--- EXERCISE MATERIALS Enclosed Below ---
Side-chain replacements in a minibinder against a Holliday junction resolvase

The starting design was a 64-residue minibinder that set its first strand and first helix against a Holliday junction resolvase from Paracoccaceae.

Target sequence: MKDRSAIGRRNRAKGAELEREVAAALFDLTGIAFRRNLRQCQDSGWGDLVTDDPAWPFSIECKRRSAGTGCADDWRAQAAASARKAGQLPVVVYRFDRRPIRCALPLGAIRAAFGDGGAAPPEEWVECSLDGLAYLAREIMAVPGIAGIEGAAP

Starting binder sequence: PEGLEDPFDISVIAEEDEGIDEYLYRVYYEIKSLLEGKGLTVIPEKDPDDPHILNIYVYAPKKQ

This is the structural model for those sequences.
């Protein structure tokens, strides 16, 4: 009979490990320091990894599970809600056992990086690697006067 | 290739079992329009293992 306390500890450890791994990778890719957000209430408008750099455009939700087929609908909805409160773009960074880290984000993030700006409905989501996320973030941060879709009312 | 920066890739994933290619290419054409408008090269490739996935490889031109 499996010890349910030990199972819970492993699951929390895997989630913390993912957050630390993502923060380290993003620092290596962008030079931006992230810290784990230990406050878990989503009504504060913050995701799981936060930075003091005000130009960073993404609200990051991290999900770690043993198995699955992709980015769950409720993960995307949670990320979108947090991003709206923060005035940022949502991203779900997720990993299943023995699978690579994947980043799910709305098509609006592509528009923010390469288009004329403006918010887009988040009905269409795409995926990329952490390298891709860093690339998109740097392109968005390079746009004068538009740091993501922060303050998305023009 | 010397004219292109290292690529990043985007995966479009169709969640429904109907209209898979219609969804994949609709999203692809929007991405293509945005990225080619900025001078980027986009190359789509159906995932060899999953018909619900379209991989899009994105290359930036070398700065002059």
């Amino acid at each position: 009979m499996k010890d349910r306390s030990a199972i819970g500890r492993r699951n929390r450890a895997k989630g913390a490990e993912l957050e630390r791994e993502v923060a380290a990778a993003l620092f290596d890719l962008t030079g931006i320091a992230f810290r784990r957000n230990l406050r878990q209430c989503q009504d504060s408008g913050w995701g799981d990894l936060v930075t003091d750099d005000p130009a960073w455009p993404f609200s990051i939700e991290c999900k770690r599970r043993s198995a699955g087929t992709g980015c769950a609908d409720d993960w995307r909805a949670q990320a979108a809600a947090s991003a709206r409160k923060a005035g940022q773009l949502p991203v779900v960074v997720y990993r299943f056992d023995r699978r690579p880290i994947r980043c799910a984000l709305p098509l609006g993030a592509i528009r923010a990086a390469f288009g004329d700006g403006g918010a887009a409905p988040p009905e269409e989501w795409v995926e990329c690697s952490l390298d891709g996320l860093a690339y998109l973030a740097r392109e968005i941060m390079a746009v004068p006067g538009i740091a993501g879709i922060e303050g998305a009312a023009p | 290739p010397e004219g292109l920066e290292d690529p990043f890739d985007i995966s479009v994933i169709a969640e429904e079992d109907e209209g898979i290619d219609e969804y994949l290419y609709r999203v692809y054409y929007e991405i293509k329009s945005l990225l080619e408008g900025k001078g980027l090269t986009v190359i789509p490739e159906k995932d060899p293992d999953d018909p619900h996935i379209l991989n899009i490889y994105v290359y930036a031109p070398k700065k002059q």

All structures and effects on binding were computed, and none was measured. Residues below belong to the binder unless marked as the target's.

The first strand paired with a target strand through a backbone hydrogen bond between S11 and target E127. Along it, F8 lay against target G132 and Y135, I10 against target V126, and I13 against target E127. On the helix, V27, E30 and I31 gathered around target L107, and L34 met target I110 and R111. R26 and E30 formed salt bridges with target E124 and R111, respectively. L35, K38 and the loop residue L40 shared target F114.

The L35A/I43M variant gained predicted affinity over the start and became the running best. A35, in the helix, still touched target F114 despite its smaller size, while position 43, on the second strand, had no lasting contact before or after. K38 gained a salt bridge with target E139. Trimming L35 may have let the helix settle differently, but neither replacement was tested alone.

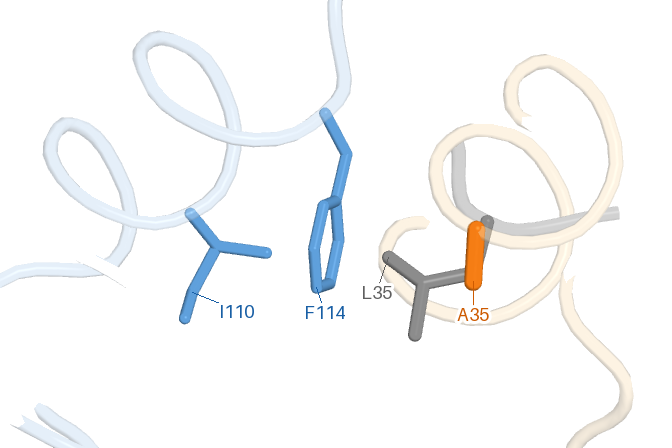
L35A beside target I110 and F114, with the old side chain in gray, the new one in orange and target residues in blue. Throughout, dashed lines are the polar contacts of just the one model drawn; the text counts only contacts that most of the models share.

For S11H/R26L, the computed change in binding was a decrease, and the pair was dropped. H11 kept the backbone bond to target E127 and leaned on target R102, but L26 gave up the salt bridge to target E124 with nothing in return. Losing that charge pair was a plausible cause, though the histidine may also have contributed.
--- End of Enclosed EXERCISE MATERIALS ---
> _REQUIRED WORK_
Would you set down, word for word, the lines from the opening of the entries above through the line with "This is the", both included, and no others?

> _EXERCISE OUTPUT_
Side-chain replacements in a minibinder against a Holliday junction resolvase

The starting design was a 64-residue minibinder that set its first strand and first helix against a Holliday junction resolvase from Paracoccaceae.

Target sequence: MKDRSAIGRRNRAKGAELEREVAAALFDLTGIAFRRNLRQCQDSGWGDLVTDDPAWPFSIECKRRSAGTGCADDWRAQAAASARKAGQLPVVVYRFDRRPIRCALPLGAIRAAFGDGGAAPPEEWVECSLDGLAYLAREIMAVPGIAGIEGAAP

Starting binder sequence: PEGLEDPFDISVIAEEDEGIDEYLYRVYYEIKSLLEGKGLTVIPEKDPDDPHILNIYVYAPKKQ

This is the structural model for those sequences.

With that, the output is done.